Lalu menambahkan bahwa meskipun keputusan mengeluarkan mahasiswa dari institusi pendidikan adalah hal yang berat, namun penegakan aturan tetap harus dijalankan secara konsekuen. Hal ini merujuk pada regulasi pencegahan kekerasan di perguruan tinggi.

"Terkait soal sayang atau tidak ketika mahasiswa sudah kuliah tetapi harus dikeluarkan, tentu kita semua menyayangkan," tutur Lalu.

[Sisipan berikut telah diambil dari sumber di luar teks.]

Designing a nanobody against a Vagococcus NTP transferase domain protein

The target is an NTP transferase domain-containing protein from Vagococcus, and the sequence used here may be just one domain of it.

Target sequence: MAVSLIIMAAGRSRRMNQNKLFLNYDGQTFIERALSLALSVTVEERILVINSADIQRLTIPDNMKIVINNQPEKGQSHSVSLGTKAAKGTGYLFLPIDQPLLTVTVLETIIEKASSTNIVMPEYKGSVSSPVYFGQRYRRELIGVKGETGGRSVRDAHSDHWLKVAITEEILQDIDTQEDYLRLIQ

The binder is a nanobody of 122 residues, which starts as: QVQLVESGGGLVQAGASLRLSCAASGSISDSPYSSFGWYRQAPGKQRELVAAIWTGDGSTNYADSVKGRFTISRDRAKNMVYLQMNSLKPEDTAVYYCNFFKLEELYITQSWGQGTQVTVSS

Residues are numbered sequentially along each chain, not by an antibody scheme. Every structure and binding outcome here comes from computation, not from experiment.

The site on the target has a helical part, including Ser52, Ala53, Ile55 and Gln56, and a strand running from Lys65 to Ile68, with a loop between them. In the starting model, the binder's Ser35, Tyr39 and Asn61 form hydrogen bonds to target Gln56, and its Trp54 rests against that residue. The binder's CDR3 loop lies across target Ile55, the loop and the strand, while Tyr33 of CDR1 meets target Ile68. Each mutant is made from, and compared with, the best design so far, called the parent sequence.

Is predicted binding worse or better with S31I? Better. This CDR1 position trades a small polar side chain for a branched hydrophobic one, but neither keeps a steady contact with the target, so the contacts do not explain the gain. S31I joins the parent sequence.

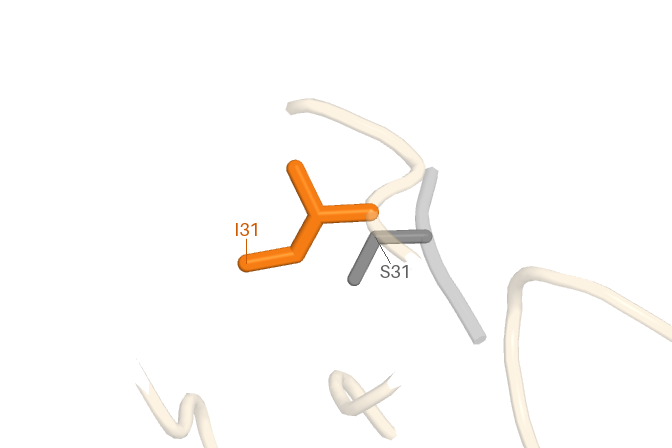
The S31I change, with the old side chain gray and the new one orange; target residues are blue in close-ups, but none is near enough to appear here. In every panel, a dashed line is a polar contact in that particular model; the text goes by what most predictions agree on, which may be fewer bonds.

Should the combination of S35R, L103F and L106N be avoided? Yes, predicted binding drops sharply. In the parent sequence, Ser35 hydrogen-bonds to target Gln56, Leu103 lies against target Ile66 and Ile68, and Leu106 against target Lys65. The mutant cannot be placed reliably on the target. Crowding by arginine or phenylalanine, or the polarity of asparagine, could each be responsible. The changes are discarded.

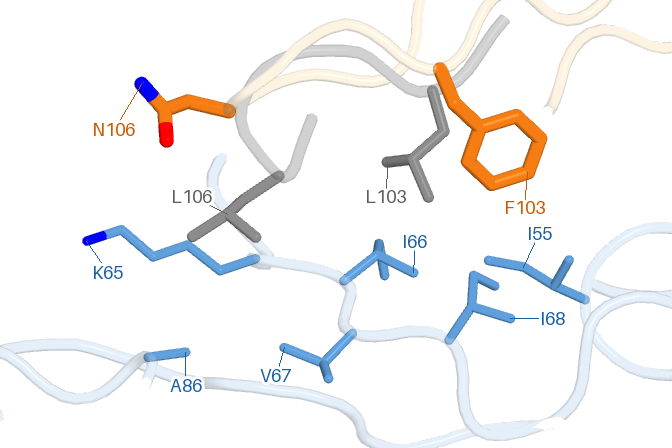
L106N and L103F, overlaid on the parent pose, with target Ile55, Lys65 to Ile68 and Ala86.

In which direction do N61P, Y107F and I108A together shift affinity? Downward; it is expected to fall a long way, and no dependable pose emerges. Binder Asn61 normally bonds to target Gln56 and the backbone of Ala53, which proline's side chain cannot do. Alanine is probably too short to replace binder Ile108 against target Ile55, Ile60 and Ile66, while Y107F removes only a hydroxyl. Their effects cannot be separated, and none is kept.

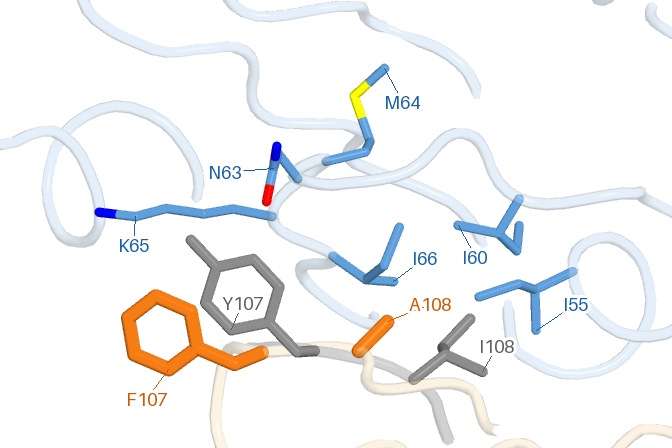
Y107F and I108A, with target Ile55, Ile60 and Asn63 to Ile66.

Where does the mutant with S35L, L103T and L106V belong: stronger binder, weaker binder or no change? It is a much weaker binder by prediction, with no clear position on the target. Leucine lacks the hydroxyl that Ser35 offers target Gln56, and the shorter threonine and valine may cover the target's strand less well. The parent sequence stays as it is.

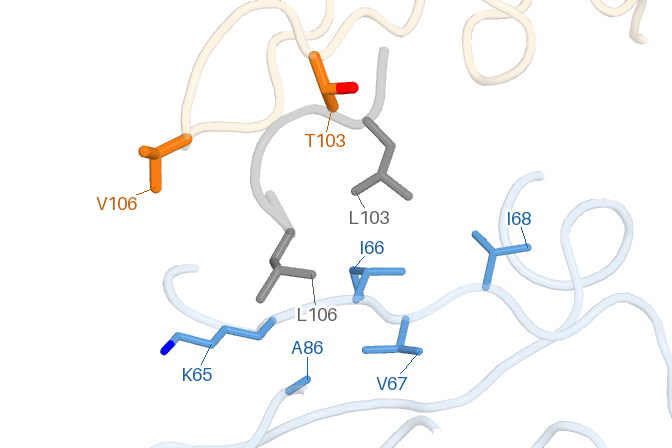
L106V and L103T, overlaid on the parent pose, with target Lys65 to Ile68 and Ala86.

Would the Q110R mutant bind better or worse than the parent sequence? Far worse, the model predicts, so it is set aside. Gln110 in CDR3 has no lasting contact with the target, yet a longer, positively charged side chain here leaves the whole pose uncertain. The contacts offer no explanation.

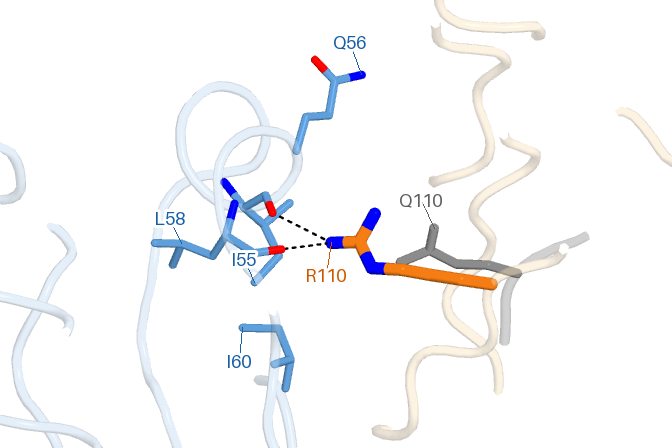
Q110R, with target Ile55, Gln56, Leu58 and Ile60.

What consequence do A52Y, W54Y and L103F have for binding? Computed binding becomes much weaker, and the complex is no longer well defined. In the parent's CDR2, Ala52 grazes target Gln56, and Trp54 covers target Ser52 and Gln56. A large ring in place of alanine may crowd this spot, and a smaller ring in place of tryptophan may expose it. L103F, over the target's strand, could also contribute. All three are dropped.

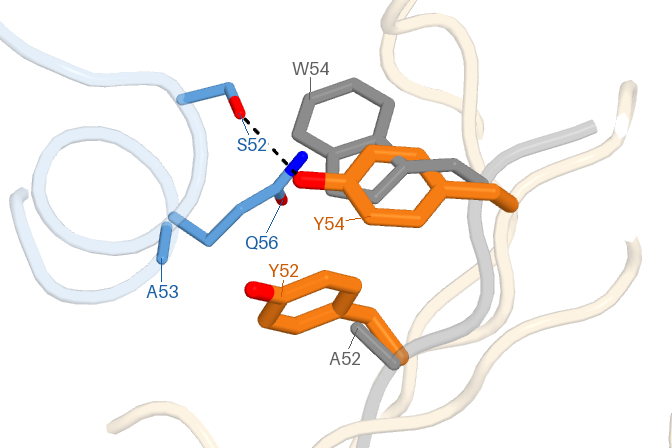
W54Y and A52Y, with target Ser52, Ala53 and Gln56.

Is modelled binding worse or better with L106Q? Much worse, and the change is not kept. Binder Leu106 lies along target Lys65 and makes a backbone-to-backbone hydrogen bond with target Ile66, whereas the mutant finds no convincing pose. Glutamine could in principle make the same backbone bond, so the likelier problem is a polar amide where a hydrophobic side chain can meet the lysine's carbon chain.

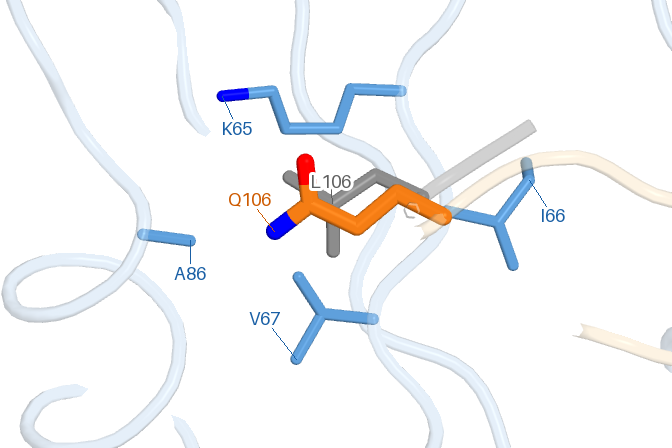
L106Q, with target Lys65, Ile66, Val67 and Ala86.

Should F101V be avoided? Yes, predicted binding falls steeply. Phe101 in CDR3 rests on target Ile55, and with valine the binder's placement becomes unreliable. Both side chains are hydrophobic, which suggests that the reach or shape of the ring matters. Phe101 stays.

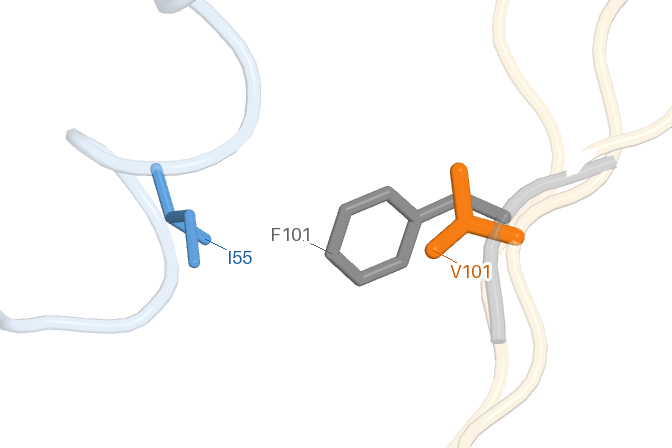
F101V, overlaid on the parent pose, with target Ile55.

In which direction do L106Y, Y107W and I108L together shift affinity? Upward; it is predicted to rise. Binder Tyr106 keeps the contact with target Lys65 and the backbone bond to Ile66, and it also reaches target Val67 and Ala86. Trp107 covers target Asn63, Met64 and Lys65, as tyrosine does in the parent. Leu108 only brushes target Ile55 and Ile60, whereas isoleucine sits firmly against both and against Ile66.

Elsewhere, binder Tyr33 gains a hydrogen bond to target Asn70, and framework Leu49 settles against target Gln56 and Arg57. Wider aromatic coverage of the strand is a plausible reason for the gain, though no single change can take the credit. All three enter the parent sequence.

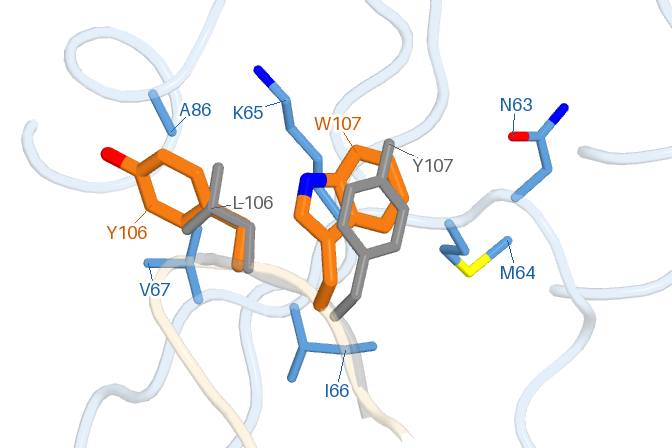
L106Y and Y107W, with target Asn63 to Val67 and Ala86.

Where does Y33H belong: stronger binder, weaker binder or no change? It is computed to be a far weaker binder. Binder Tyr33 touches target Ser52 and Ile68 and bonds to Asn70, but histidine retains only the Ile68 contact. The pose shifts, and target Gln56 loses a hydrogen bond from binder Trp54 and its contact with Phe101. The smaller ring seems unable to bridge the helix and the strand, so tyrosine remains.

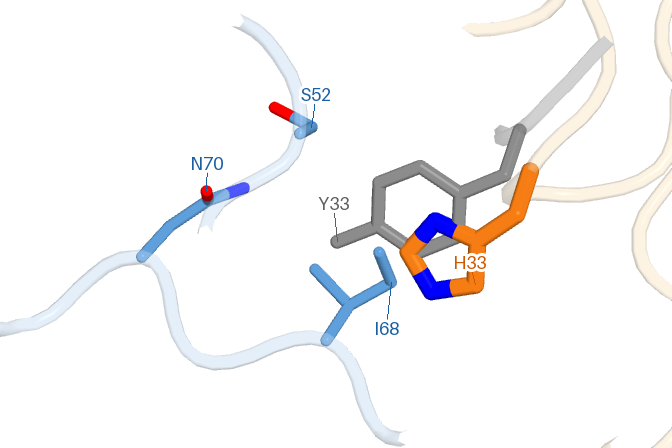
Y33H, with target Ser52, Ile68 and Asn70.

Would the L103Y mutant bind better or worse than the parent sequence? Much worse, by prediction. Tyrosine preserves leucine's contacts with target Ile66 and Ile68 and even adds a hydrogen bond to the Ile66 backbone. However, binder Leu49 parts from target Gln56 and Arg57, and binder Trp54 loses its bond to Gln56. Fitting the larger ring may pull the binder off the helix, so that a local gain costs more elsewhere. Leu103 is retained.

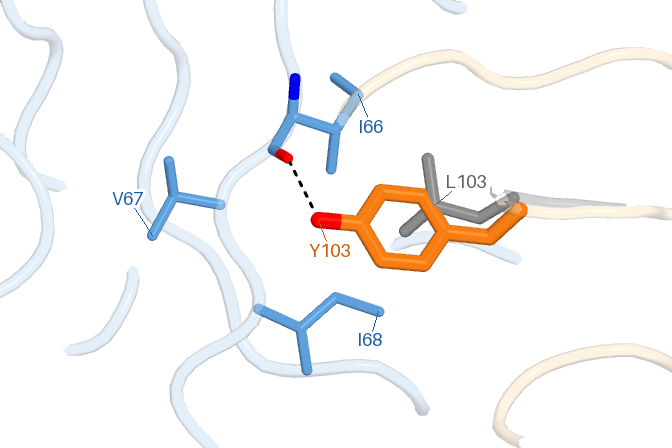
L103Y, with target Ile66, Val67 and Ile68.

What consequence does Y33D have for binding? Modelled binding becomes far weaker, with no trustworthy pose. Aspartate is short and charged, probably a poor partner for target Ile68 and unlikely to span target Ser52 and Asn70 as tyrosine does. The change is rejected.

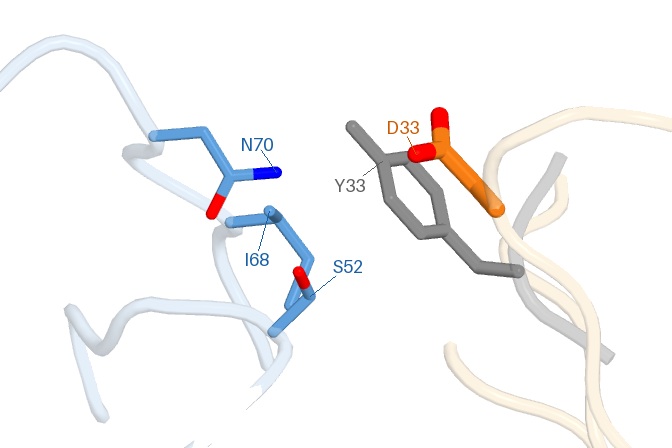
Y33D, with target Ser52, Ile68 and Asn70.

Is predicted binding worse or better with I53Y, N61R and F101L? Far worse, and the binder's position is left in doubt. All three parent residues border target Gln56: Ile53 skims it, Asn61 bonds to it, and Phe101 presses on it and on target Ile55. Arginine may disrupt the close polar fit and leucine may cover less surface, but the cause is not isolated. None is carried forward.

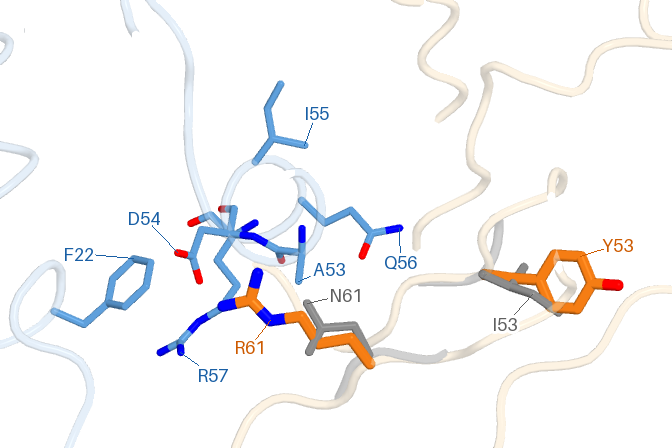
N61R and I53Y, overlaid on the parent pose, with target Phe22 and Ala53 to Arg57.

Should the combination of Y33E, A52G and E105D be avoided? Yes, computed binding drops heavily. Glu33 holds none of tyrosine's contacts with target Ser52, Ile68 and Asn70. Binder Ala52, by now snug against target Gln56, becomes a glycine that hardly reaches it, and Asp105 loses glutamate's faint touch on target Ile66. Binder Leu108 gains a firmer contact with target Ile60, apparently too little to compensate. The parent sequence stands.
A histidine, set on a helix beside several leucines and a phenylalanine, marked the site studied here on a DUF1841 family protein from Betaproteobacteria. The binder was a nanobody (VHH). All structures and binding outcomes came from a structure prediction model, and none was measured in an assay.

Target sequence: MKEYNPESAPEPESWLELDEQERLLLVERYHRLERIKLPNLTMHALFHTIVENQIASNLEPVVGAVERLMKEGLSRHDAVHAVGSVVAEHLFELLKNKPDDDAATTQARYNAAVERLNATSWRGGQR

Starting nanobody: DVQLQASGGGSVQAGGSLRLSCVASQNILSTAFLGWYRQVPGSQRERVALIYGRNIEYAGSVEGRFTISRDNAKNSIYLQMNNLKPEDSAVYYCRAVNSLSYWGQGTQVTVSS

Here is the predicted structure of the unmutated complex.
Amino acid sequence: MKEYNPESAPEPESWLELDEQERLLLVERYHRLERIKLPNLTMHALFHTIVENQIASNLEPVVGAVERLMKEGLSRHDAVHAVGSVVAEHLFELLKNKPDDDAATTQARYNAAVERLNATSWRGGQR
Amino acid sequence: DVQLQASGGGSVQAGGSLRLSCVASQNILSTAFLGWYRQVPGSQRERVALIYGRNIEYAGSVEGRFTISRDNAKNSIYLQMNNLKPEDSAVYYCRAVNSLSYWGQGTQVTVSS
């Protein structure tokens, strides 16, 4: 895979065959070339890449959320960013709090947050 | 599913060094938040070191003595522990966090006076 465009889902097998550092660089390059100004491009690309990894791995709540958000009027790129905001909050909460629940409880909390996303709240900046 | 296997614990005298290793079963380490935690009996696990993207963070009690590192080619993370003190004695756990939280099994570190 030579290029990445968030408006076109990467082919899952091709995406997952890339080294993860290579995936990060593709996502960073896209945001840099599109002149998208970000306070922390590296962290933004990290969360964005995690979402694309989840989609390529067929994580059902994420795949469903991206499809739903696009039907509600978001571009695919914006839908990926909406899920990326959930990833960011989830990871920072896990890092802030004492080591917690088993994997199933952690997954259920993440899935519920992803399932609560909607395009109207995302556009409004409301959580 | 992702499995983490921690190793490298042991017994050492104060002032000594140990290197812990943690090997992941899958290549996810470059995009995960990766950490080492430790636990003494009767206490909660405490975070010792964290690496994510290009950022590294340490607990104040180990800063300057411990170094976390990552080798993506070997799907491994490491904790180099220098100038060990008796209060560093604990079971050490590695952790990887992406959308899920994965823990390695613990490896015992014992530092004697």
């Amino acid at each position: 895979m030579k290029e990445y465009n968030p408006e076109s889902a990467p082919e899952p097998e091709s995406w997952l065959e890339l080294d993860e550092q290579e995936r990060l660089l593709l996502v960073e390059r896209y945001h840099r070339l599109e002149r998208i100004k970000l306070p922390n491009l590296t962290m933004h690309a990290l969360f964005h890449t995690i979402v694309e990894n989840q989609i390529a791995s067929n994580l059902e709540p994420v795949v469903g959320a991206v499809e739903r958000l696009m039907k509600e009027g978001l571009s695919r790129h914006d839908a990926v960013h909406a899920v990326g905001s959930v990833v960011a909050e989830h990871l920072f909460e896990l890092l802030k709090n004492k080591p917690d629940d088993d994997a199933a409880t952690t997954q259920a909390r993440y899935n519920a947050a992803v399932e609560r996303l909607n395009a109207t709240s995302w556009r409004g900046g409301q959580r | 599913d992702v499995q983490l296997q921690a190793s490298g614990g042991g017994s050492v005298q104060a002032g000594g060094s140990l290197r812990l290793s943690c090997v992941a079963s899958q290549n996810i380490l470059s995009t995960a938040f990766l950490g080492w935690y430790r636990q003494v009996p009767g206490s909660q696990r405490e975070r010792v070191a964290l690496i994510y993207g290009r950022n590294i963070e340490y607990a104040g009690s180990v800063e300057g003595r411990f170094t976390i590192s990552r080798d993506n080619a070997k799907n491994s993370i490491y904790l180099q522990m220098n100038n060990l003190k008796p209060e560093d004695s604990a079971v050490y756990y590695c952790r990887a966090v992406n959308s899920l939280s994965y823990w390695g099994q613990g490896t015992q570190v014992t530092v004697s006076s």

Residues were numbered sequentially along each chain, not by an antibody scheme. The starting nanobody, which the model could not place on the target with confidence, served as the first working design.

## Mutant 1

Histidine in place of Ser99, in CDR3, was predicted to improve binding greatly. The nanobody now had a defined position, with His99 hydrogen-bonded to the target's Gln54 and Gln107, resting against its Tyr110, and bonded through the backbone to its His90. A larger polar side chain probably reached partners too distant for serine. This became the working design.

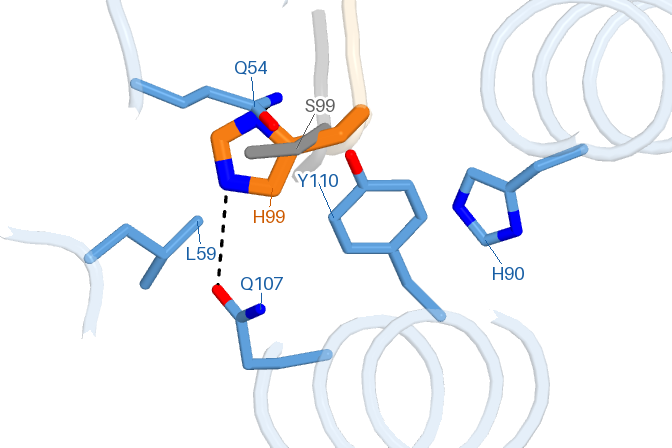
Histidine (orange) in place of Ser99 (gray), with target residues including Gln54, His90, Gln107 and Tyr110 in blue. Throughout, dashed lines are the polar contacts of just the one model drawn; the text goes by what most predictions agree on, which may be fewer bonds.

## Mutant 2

Lalu juga menyinggung keberadaan Permendikbudristek Nomor 55 Tahun 2024 yang menjadi landasan hukum penanganan kekerasan di kampus. Ia menyatakan dukungannya agar seluruh mekanisme penanganan berjalan sesuai koridor hukum yang berlaku tanpa bersifat menghakimi sepihak.

"Saya tidak dalam posisi menghakimi, karena semuanya harus diproses sesuai aturan yang berlaku," imbuh Lalu.

Ketua Badan Eksekutif Mahasiswa (BEM) FH UI, Anandaku Dimas Rumi Chattaristo, menjelaskan kronologi pengakuan tersebut. Para pelaku secara mendadak menyampaikan permohonan maaf di grup angkatan pada Sabtu (11/4/2026) menjelang dini hari sebelum kasusnya viral.

"Untuk permohonan maaf itu disampaikan oleh 16 pelaku. Dan untuk statusnya, mereka semua mengakui perbuatan mereka," ujar Anandaku Dimas Rumi Chattaristo, Ketua BEM FH UI.

Dimas memaparkan bahwa permohonan maaf tersebut awalnya tidak disertai konteks yang jelas bagi anggota grup lainnya. Namun, rincian mengenai tindakan para pelaku kemudian tersebar luas di media sosial X melalui sejumlah unggahan pengguna.

"Kebanyakan bentuknya adalah pesan yang merendahkan, dengan nuansa seksual," kata Dimas.

Pihak dekanat dan universitas telah menyatakan sikap resmi melalui saluran komunikasi digital mereka. Melalui pernyataan di media sosial, manajemen kampus memberikan respons keras terhadap tindakan para mahasiswa tersebut.

"Fakultas mengecam keras segala bentik perilaku yang merendahkan martabat manusia serta bertentangan dengan nilai hukum dan etika akademik," bunyi pernyataan Fakultas Hukum UI.